Liquidity and Financial Risk

Analysts look at liquidity and leverage ratios to assess how easily a company can cover its liabilities. SWN has a current ratio of 1.90 compared to 1.30 for M. This means that SWN can more easily cover its most immediate liabilities over the next twelve months. SWN’s debt-to-equity ratio is 2.22 versus a D/E of 1.49 for M. SWN is therefore the more solvent of the two companies, and has lower financial risk.

Valuation

SWN trades at a forward P/E of 5.03, a P/B of 1.12, and a P/S of 0.81, compared to a forward P/E of 9.61, a P/B of 2.23, and a P/S of 0.38 for M. Given that earnings are what matter most to investors, analysts tend to place a greater weight on the P/E.

Analyst Price Targets and Opinions

A cheap stock isn’t a good investment if the stock is priced accurately. To get a sense of “value” we must compare the current price to some measure of intrinsic value such as a price target. SWN is currently priced at a -29.89% to its one-year price target of 6.29. Comparatively, M is 4.11% relative to its price target of 29.71. This suggests that SWN is the better investment over the next year.

Risk and Volatility

To gauge the market risk of a particular stock, investors use beta. Stocks with a beta above 1 are more volatile than the market as a whole. Conversely, a beta below 1 implies below average systematic risk. SWN has a beta of 0.73 and M’s beta is 0.77. SWN’s shares are therefore the less volatile of the two stocks.

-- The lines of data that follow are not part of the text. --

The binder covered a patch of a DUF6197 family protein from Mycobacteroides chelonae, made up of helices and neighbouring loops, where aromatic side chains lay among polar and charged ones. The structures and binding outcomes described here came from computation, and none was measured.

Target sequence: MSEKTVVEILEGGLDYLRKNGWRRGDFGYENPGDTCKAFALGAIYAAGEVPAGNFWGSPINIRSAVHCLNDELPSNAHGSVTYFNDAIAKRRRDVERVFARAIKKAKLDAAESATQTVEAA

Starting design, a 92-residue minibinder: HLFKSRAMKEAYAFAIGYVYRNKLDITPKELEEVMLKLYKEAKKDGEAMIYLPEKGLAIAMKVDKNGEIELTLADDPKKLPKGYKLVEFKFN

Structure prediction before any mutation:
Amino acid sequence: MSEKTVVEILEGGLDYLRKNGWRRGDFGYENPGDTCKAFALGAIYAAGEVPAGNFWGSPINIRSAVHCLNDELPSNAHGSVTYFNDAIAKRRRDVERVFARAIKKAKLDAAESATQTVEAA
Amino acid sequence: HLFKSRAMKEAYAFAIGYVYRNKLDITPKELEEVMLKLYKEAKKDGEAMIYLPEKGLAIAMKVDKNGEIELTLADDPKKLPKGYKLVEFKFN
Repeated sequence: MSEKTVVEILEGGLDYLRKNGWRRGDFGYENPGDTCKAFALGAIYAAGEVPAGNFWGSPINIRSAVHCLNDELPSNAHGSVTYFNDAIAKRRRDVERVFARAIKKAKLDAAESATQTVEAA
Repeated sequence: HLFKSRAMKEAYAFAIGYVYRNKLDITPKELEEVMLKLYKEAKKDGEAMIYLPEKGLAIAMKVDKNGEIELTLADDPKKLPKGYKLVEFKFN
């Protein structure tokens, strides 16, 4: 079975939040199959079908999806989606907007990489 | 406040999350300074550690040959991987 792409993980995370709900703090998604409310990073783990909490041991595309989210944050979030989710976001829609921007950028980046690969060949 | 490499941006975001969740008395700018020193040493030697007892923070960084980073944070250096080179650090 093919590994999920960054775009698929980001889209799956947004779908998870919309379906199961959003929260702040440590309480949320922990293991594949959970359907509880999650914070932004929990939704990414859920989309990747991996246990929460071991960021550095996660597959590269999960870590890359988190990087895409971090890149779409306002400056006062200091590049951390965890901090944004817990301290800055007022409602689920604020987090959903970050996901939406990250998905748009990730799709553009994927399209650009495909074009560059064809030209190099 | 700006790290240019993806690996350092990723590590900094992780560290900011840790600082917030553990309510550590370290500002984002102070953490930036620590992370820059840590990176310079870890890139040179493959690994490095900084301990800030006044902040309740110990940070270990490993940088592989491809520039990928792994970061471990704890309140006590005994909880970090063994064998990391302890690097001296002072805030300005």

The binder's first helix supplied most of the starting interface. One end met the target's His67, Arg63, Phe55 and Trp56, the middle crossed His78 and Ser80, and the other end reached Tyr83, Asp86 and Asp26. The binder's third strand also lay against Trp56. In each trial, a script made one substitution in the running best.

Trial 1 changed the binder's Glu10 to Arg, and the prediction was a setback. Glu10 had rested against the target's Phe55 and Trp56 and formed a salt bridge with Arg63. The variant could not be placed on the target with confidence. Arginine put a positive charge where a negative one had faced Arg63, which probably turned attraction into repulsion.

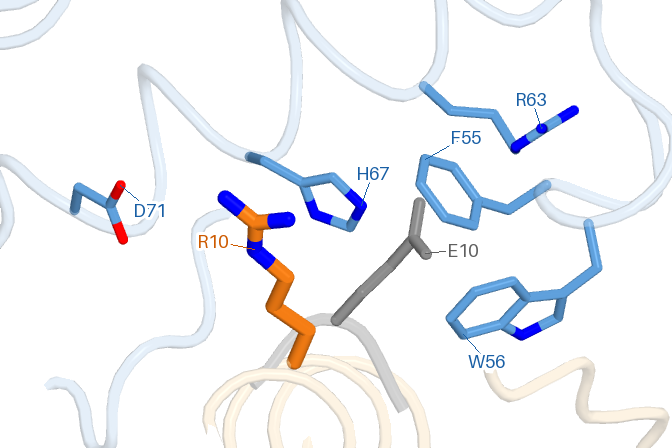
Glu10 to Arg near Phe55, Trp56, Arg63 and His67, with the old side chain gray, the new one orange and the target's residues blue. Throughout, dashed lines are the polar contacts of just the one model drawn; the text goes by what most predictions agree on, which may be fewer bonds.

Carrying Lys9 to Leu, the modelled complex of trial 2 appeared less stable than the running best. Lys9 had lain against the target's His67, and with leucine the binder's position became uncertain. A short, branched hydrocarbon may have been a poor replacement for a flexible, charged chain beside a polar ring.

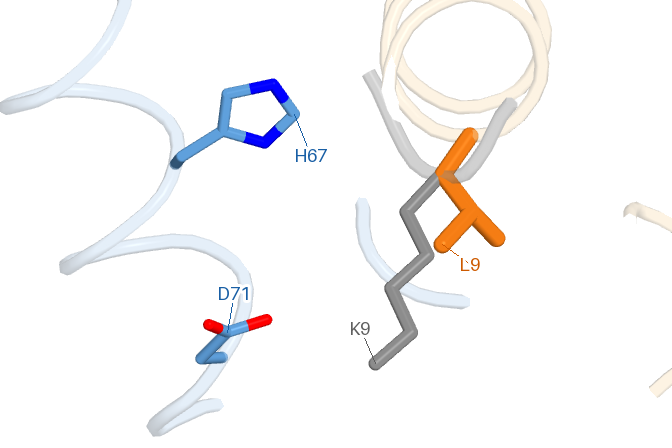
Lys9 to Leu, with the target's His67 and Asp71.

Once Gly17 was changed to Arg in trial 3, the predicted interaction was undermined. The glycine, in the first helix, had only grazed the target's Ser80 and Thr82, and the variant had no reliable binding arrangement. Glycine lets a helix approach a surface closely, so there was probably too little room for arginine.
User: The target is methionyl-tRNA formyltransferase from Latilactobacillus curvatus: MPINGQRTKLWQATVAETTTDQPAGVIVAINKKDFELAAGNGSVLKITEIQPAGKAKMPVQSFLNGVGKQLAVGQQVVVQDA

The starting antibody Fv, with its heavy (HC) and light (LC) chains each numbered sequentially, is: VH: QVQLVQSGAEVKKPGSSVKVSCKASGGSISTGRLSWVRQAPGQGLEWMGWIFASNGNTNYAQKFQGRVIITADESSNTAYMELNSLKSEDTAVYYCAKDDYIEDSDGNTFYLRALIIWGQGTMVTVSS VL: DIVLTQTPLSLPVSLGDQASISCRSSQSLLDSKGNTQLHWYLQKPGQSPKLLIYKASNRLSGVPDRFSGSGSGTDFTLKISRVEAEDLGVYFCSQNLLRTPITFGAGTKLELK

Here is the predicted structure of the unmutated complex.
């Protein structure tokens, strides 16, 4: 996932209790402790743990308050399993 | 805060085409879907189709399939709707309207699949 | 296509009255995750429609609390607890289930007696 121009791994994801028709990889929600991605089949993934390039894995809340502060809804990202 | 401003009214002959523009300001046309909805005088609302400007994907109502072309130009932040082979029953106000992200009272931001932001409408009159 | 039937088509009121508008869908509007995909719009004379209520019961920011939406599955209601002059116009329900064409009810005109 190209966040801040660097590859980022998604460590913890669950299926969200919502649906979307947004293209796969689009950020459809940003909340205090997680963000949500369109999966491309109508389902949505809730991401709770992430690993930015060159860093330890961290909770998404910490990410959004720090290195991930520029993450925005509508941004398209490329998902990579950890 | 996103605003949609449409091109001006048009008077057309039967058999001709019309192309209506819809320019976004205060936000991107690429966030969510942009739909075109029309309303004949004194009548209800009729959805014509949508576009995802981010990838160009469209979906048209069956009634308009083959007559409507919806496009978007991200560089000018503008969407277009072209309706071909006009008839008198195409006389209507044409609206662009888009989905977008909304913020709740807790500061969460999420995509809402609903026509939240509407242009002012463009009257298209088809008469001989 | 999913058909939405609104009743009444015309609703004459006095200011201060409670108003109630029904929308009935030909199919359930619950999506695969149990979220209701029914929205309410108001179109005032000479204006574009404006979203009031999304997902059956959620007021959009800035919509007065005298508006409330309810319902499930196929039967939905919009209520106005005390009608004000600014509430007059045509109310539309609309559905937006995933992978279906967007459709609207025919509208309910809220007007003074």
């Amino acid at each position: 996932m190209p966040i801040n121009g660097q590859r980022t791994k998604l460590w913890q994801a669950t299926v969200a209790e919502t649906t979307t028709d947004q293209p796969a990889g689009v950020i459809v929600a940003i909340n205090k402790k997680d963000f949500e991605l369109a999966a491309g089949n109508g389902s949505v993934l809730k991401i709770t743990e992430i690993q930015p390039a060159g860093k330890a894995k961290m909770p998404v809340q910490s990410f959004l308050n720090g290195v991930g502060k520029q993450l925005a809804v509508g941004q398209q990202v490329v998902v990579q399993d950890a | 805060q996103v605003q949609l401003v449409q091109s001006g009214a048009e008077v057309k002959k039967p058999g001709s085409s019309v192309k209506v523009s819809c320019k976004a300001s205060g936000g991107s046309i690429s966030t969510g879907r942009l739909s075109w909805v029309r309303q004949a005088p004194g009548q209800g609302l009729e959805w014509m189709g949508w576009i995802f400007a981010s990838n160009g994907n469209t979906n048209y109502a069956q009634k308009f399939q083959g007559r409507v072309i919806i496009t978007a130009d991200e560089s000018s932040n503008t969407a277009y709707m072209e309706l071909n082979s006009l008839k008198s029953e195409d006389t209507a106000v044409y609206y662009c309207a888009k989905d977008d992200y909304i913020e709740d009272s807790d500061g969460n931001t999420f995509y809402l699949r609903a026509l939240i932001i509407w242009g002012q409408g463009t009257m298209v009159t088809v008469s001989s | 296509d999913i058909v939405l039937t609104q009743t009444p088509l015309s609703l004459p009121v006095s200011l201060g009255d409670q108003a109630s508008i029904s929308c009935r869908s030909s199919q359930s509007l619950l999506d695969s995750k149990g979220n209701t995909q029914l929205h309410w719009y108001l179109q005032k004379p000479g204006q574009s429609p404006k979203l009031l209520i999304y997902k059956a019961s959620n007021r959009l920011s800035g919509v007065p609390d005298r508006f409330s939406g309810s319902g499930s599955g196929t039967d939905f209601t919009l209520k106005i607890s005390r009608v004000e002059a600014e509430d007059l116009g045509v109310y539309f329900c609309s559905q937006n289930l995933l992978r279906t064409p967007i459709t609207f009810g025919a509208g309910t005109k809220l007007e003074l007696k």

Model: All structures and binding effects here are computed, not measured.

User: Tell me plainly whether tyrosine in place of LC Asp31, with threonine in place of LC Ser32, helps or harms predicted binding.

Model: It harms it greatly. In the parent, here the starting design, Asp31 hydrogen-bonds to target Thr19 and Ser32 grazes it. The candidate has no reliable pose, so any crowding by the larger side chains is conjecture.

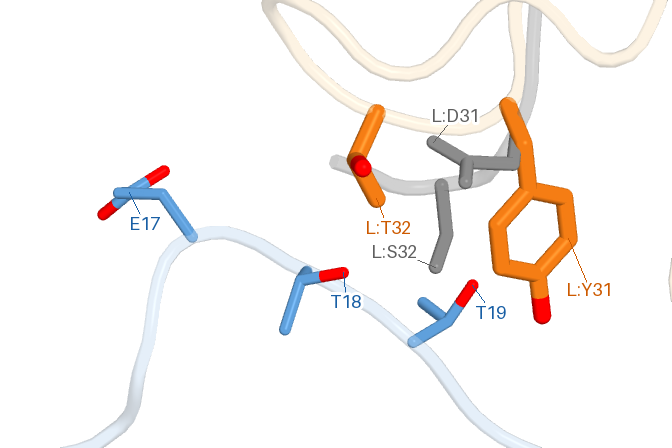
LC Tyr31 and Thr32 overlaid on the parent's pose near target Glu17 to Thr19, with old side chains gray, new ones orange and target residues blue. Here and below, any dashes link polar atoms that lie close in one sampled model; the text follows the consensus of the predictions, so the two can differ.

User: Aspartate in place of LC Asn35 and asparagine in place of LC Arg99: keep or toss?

Insider Activity and Investor Sentiment




Comparing the number of shares sold short to the float is a method analysts often use to get a reading on investor sentiment. SWN has a short ratio of 2.09 compared to a short interest of 5.03 for M. This implies that the market is currently less bearish on the outlook for SWN.

Summary

Southwestern Energy Company (NYSE:SWN) beats Macy’s, Inc. (NYSE:M) on a total of 8 of the 14 factors compared between the two stocks. SWN is more profitable, generates a higher return on investment and higher liquidity. In terms of valuation, SWN is the cheaper of the two stocks on an earnings and book value, SWN is more undervalued relative to its price target. Finally, SWN has better sentiment signals based on short interest.